--- START ---

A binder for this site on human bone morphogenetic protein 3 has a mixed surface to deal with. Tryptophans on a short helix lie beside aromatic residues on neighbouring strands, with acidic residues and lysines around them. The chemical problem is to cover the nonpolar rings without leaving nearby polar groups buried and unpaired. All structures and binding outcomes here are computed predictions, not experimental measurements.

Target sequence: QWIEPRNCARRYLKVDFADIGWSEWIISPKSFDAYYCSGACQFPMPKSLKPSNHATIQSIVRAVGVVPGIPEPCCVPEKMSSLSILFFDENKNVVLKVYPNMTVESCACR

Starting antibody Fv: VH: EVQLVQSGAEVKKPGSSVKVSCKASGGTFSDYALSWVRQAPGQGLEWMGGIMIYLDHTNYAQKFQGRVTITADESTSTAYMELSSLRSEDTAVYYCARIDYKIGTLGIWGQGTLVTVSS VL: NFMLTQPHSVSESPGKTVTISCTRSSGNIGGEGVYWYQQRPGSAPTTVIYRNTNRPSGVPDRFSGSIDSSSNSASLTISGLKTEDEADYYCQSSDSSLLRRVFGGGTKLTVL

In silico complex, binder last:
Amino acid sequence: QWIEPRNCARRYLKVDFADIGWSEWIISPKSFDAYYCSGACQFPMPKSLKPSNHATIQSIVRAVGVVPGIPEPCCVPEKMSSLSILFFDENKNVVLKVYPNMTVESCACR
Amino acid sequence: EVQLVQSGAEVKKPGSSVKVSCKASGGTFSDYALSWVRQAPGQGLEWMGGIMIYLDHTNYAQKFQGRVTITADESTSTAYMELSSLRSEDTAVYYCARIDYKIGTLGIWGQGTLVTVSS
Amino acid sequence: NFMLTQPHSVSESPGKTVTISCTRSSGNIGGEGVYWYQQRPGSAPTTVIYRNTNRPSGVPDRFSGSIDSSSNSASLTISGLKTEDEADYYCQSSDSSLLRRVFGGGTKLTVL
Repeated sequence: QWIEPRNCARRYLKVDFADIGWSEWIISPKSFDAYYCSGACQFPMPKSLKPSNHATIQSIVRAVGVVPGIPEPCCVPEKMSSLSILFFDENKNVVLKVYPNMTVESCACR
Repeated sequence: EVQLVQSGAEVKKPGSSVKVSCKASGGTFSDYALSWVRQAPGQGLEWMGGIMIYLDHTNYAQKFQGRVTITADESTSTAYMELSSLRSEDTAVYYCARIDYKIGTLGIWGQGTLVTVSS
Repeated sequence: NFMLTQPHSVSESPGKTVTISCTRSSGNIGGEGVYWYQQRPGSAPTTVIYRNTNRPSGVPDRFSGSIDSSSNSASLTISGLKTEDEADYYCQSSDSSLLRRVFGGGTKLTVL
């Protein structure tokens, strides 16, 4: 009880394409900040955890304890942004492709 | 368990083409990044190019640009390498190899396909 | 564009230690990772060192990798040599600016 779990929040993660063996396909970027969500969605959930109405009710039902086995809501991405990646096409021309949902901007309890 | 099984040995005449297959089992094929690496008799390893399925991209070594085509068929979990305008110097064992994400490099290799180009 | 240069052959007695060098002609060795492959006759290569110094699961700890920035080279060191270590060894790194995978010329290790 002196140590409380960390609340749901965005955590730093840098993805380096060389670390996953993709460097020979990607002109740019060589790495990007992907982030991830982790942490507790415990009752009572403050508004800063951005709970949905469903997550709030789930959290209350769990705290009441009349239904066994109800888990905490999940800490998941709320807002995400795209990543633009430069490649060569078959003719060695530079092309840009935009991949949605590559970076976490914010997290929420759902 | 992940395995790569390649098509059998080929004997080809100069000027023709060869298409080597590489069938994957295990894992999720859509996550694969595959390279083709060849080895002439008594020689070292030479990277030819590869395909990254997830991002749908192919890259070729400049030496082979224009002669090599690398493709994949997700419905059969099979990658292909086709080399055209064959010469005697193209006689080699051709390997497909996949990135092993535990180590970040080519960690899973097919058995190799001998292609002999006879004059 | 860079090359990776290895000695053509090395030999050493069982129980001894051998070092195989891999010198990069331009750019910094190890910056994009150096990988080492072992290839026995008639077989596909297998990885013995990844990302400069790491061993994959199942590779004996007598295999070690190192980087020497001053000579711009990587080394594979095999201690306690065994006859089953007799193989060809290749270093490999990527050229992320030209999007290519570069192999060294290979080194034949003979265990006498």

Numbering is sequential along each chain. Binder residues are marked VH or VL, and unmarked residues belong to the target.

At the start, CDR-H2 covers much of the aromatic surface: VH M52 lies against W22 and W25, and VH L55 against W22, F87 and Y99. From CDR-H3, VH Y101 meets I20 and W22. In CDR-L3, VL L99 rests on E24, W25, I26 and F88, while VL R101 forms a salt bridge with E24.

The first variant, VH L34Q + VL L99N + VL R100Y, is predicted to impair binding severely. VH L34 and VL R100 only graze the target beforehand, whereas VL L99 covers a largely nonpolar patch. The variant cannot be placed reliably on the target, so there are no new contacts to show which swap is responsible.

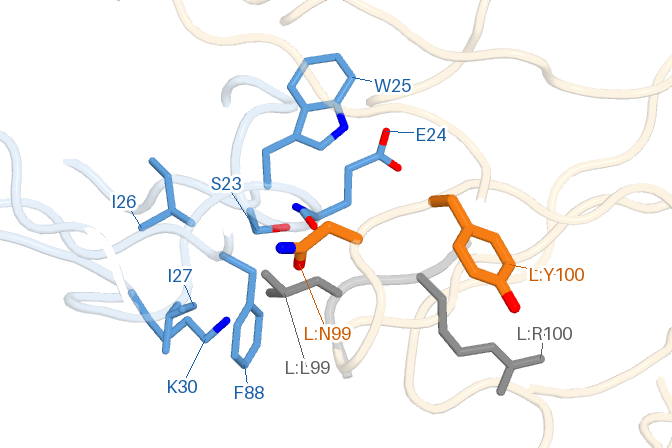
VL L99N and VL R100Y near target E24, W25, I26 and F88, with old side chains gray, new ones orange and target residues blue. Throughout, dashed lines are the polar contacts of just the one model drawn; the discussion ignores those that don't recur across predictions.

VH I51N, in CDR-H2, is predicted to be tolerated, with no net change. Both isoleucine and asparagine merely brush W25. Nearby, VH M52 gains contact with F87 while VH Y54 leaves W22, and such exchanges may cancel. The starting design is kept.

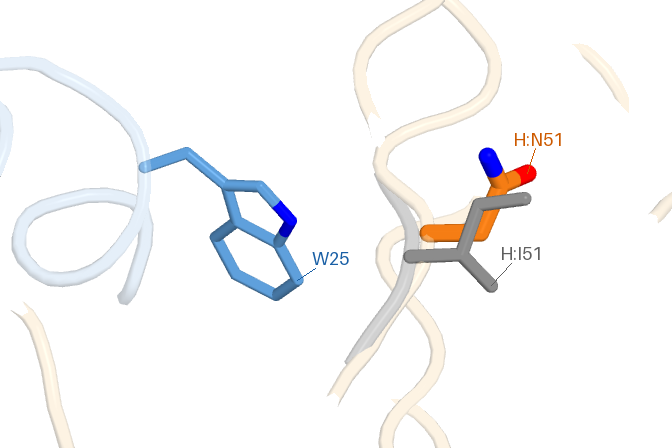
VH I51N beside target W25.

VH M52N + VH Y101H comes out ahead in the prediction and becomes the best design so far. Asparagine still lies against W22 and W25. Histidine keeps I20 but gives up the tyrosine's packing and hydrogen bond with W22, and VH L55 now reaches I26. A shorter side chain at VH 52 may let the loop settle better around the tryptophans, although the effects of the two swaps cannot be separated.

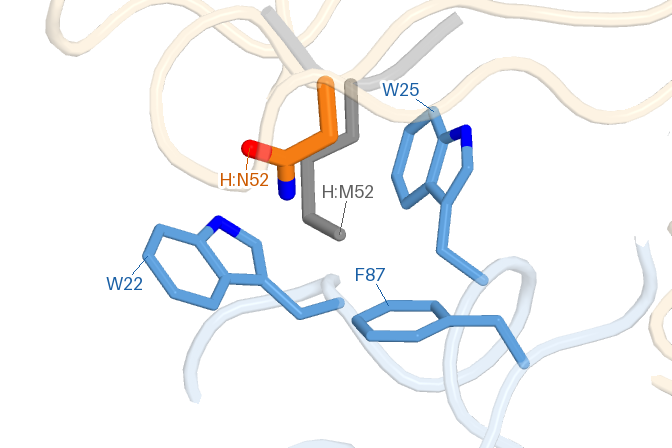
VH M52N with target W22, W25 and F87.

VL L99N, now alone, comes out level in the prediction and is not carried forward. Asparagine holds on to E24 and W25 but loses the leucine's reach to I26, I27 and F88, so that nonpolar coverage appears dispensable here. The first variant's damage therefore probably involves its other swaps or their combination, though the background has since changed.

--- END ---

» **About this task**: Write out the data above exactly, minus any images.

» **Output**:
A binder for this site on human bone morphogenetic protein 3 has a mixed surface to deal with. Tryptophans on a short helix lie beside aromatic residues on neighbouring strands, with acidic residues and lysines around them. The chemical problem is to cover the nonpolar rings without leaving nearby polar groups buried and unpaired. All structures and binding outcomes here are computed predictions, not experimental measurements.

Target sequence: QWIEPRNCARRYLKVDFADIGWSEWIISPKSFDAYYCSGACQFPMPKSLKPSNHATIQSIVRAVGVVPGIPEPCCVPEKMSSLSILFFDENKNVVLKVYPNMTVESCACR

Starting antibody Fv: VH: EVQLVQSGAEVKKPGSSVKVSCKASGGTFSDYALSWVRQAPGQGLEWMGGIMIYLDHTNYAQKFQGRVTITADESTSTAYMELSSLRSEDTAVYYCARIDYKIGTLGIWGQGTLVTVSS VL: NFMLTQPHSVSESPGKTVTISCTRSSGNIGGEGVYWYQQRPGSAPTTVIYRNTNRPSGVPDRFSGSIDSSSNSASLTISGLKTEDEADYYCQSSDSSLLRRVFGGGTKLTVL

In silico complex, binder last:
Amino acid sequence: QWIEPRNCARRYLKVDFADIGWSEWIISPKSFDAYYCSGACQFPMPKSLKPSNHATIQSIVRAVGVVPGIPEPCCVPEKMSSLSILFFDENKNVVLKVYPNMTVESCACR
Amino acid sequence: EVQLVQSGAEVKKPGSSVKVSCKASGGTFSDYALSWVRQAPGQGLEWMGGIMIYLDHTNYAQKFQGRVTITADESTSTAYMELSSLRSEDTAVYYCARIDYKIGTLGIWGQGTLVTVSS
Amino acid sequence: NFMLTQPHSVSESPGKTVTISCTRSSGNIGGEGVYWYQQRPGSAPTTVIYRNTNRPSGVPDRFSGSIDSSSNSASLTISGLKTEDEADYYCQSSDSSLLRRVFGGGTKLTVL
Repeated sequence: QWIEPRNCARRYLKVDFADIGWSEWIISPKSFDAYYCSGACQFPMPKSLKPSNHATIQSIVRAVGVVPGIPEPCCVPEKMSSLSILFFDENKNVVLKVYPNMTVESCACR
Repeated sequence: EVQLVQSGAEVKKPGSSVKVSCKASGGTFSDYALSWVRQAPGQGLEWMGGIMIYLDHTNYAQKFQGRVTITADESTSTAYMELSSLRSEDTAVYYCARIDYKIGTLGIWGQGTLVTVSS
Repeated sequence: NFMLTQPHSVSESPGKTVTISCTRSSGNIGGEGVYWYQQRPGSAPTTVIYRNTNRPSGVPDRFSGSIDSSSNSASLTISGLKTEDEADYYCQSSDSSLLRRVFGGGTKLTVL
């Protein structure tokens, strides 16, 4: 009880394409900040955890304890942004492709 | 368990083409990044190019640009390498190899396909 | 564009230690990772060192990798040599600016 779990929040993660063996396909970027969500969605959930109405009710039902086995809501991405990646096409021309949902901007309890 | 099984040995005449297959089992094929690496008799390893399925991209070594085509068929979990305008110097064992994400490099290799180009 | 240069052959007695060098002609060795492959006759290569110094699961700890920035080279060191270590060894790194995978010329290790 002196140590409380960390609340749901965005955590730093840098993805380096060389670390996953993709460097020979990607002109740019060589790495990007992907982030991830982790942490507790415990009752009572403050508004800063951005709970949905469903997550709030789930959290209350769990705290009441009349239904066994109800888990905490999940800490998941709320807002995400795209990543633009430069490649060569078959003719060695530079092309840009935009991949949605590559970076976490914010997290929420759902 | 992940395995790569390649098509059998080929004997080809100069000027023709060869298409080597590489069938994957295990894992999720859509996550694969595959390279083709060849080895002439008594020689070292030479990277030819590869395909990254997830991002749908192919890259070729400049030496082979224009002669090599690398493709994949997700419905059969099979990658292909086709080399055209064959010469005697193209006689080699051709390997497909996949990135092993535990180590970040080519960690899973097919058995190799001998292609002999006879004059 | 860079090359990776290895000695053509090395030999050493069982129980001894051998070092195989891999010198990069331009750019910094190890910056994009150096990988080492072992290839026995008639077989596909297998990885013995990844990302400069790491061993994959199942590779004996007598295999070690190192980087020497001053000579711009990587080394594979095999201690306690065994006859089953007799193989060809290749270093490999990527050229992320030209999007290519570069192999060294290979080194034949003979265990006498």

Numbering is sequential along each chain. Binder residues are marked VH or VL, and unmarked residues belong to the target.

At the start, CDR-H2 covers much of the aromatic surface: VH M52 lies against W22 and W25, and VH L55 against W22, F87 and Y99. From CDR-H3, VH Y101 meets I20 and W22. In CDR-L3, VL L99 rests on E24, W25, I26 and F88, while VL R101 forms a salt bridge with E24.

The first variant, VH L34Q + VL L99N + VL R100Y, is predicted to impair binding severely. VH L34 and VL R100 only graze the target beforehand, whereas VL L99 covers a largely nonpolar patch. The variant cannot be placed reliably on the target, so there are no new contacts to show which swap is responsible.

VL L99N and VL R100Y near target E24, W25, I26 and F88, with old side chains gray, new ones orange and target residues blue. Throughout, dashed lines are the polar contacts of just the one model drawn; the discussion ignores those that don't recur across predictions.

VH I51N, in CDR-H2, is predicted to be tolerated, with no net change. Both isoleucine and asparagine merely brush W25. Nearby, VH M52 gains contact with F87 while VH Y54 leaves W22, and such exchanges may cancel. The starting design is kept.

VH I51N beside target W25.

VH M52N + VH Y101H comes out ahead in the prediction and becomes the best design so far. Asparagine still lies against W22 and W25. Histidine keeps I20 but gives up the tyrosine's packing and hydrogen bond with W22, and VH L55 now reaches I26. A shorter side chain at VH 52 may let the loop settle better around the tryptophans, although the effects of the two swaps cannot be separated.

VH M52N with target W22, W25 and F87.

VL L99N, now alone, comes out level in the prediction and is not carried forward. Asparagine holds on to E24 and W25 but loses the leucine's reach to I26, I27 and F88, so that nonpolar coverage appears dispensable here. The first variant's damage therefore probably involves its other swaps or their combination, though the background has since changed.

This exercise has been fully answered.